Your instructions
Exact transcription of the data below is required, without the images.

Data items

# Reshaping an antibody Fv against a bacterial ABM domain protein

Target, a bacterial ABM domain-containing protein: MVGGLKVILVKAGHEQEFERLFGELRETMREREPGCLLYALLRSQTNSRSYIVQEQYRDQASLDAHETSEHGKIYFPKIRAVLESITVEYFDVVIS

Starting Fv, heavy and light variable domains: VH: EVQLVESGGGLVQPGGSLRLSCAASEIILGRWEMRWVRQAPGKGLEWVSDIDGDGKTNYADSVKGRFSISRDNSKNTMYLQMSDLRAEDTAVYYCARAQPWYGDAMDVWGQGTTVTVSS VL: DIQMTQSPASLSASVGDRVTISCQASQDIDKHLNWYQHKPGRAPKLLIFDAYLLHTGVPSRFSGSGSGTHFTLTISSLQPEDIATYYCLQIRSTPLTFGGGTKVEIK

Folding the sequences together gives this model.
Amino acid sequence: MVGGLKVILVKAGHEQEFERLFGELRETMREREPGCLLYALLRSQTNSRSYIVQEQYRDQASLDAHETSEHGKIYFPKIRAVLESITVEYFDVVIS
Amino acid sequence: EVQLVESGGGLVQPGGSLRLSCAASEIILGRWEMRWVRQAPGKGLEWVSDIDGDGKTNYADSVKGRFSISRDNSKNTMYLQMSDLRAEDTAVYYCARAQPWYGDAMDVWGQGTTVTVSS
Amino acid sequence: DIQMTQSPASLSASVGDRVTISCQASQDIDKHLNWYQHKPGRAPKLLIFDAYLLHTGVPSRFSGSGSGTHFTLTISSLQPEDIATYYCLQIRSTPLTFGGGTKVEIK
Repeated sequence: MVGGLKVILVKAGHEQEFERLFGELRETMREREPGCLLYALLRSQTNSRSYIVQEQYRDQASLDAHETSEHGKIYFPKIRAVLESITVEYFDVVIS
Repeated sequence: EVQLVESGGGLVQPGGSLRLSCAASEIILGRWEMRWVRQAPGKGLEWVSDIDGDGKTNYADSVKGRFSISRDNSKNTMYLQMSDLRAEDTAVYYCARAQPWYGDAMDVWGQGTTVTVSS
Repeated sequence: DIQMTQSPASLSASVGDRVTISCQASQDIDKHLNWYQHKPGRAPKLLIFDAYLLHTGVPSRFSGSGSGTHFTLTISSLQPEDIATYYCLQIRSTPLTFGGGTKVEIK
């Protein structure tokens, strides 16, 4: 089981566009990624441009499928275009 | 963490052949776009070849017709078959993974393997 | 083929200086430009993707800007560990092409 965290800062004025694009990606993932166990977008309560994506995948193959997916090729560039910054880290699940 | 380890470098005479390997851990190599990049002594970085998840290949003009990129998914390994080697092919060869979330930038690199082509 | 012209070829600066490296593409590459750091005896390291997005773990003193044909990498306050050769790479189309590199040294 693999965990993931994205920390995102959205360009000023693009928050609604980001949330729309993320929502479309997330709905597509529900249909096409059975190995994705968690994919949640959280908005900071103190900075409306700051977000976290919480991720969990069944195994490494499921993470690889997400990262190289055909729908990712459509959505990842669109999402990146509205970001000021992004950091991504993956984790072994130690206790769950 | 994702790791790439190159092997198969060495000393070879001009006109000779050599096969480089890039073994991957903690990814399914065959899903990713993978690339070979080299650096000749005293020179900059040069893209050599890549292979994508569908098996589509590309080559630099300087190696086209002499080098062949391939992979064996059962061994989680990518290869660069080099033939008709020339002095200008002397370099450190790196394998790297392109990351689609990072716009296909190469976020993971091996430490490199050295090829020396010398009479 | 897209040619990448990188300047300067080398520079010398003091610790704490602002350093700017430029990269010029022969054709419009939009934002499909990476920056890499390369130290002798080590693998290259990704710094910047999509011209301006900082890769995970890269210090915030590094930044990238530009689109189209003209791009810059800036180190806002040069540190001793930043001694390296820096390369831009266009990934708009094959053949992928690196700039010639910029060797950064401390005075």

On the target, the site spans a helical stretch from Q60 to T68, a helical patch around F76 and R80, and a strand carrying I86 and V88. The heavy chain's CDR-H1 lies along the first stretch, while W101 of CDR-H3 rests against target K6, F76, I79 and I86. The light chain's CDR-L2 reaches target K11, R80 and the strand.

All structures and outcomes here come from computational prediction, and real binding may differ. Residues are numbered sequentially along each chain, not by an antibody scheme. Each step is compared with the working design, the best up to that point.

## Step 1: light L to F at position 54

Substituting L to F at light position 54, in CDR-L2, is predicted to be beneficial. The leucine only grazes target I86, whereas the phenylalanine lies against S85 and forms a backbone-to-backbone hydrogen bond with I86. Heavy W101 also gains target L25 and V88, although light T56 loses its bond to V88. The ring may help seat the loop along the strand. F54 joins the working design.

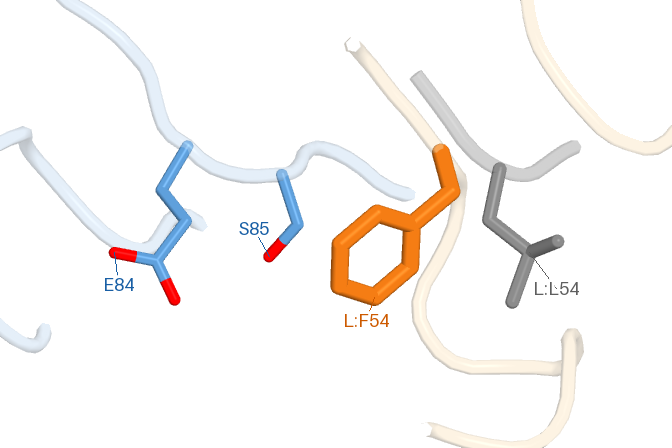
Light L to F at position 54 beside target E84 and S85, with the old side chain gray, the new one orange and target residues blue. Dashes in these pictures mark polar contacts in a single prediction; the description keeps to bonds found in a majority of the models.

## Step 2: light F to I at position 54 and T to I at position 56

Task response
# Reshaping an antibody Fv against a bacterial ABM domain protein

Target, a bacterial ABM domain-containing protein: MVGGLKVILVKAGHEQEFERLFGELRETMREREPGCLLYALLRSQTNSRSYIVQEQYRDQASLDAHETSEHGKIYFPKIRAVLESITVEYFDVVIS

Starting Fv, heavy and light variable domains: VH: EVQLVESGGGLVQPGGSLRLSCAASEIILGRWEMRWVRQAPGKGLEWVSDIDGDGKTNYADSVKGRFSISRDNSKNTMYLQMSDLRAEDTAVYYCARAQPWYGDAMDVWGQGTTVTVSS VL: DIQMTQSPASLSASVGDRVTISCQASQDIDKHLNWYQHKPGRAPKLLIFDAYLLHTGVPSRFSGSGSGTHFTLTISSLQPEDIATYYCLQIRSTPLTFGGGTKVEIK

Folding the sequences together gives this model.
Amino acid sequence: MVGGLKVILVKAGHEQEFERLFGELRETMREREPGCLLYALLRSQTNSRSYIVQEQYRDQASLDAHETSEHGKIYFPKIRAVLESITVEYFDVVIS
Amino acid sequence: EVQLVESGGGLVQPGGSLRLSCAASEIILGRWEMRWVRQAPGKGLEWVSDIDGDGKTNYADSVKGRFSISRDNSKNTMYLQMSDLRAEDTAVYYCARAQPWYGDAMDVWGQGTTVTVSS
Amino acid sequence: DIQMTQSPASLSASVGDRVTISCQASQDIDKHLNWYQHKPGRAPKLLIFDAYLLHTGVPSRFSGSGSGTHFTLTISSLQPEDIATYYCLQIRSTPLTFGGGTKVEIK
Repeated sequence: MVGGLKVILVKAGHEQEFERLFGELRETMREREPGCLLYALLRSQTNSRSYIVQEQYRDQASLDAHETSEHGKIYFPKIRAVLESITVEYFDVVIS
Repeated sequence: EVQLVESGGGLVQPGGSLRLSCAASEIILGRWEMRWVRQAPGKGLEWVSDIDGDGKTNYADSVKGRFSISRDNSKNTMYLQMSDLRAEDTAVYYCARAQPWYGDAMDVWGQGTTVTVSS
Repeated sequence: DIQMTQSPASLSASVGDRVTISCQASQDIDKHLNWYQHKPGRAPKLLIFDAYLLHTGVPSRFSGSGSGTHFTLTISSLQPEDIATYYCLQIRSTPLTFGGGTKVEIK
């Protein structure tokens, strides 16, 4: 089981566009990624441009499928275009 | 963490052949776009070849017709078959993974393997 | 083929200086430009993707800007560990092409 965290800062004025694009990606993932166990977008309560994506995948193959997916090729560039910054880290699940 | 380890470098005479390997851990190599990049002594970085998840290949003009990129998914390994080697092919060869979330930038690199082509 | 012209070829600066490296593409590459750091005896390291997005773990003193044909990498306050050769790479189309590199040294 693999965990993931994205920390995102959205360009000023693009928050609604980001949330729309993320929502479309997330709905597509529900249909096409059975190995994705968690994919949640959280908005900071103190900075409306700051977000976290919480991720969990069944195994490494499921993470690889997400990262190289055909729908990712459509959505990842669109999402990146509205970001000021992004950091991504993956984790072994130690206790769950 | 994702790791790439190159092997198969060495000393070879001009006109000779050599096969480089890039073994991957903690990814399914065959899903990713993978690339070979080299650096000749005293020179900059040069893209050599890549292979994508569908098996589509590309080559630099300087190696086209002499080098062949391939992979064996059962061994989680990518290869660069080099033939008709020339002095200008002397370099450190790196394998790297392109990351689609990072716009296909190469976020993971091996430490490199050295090829020396010398009479 | 897209040619990448990188300047300067080398520079010398003091610790704490602002350093700017430029990269010029022969054709419009939009934002499909990476920056890499390369130290002798080590693998290259990704710094910047999509011209301006900082890769995970890269210090915030590094930044990238530009689109189209003209791009810059800036180190806002040069540190001793930043001694390296820096390369831009266009990934708009094959053949992928690196700039010639910029060797950064401390005075």

On the target, the site spans a helical stretch from Q60 to T68, a helical patch around F76 and R80, and a strand carrying I86 and V88. The heavy chain's CDR-H1 lies along the first stretch, while W101 of CDR-H3 rests against target K6, F76, I79 and I86. The light chain's CDR-L2 reaches target K11, R80 and the strand.

All structures and outcomes here come from computational prediction, and real binding may differ. Residues are numbered sequentially along each chain, not by an antibody scheme. Each step is compared with the working design, the best up to that point.

## Step 1: light L to F at position 54

Substituting L to F at light position 54, in CDR-L2, is predicted to be beneficial. The leucine only grazes target I86, whereas the phenylalanine lies against S85 and forms a backbone-to-backbone hydrogen bond with I86. Heavy W101 also gains target L25 and V88, although light T56 loses its bond to V88. The ring may help seat the loop along the strand. F54 joins the working design.

Light L to F at position 54 beside target E84 and S85, with the old side chain gray, the new one orange and target residues blue. Dashes in these pictures mark polar contacts in a single prediction; the description keeps to bonds found in a majority of the models.

## Step 2: light F to I at position 54 and T to I at position 56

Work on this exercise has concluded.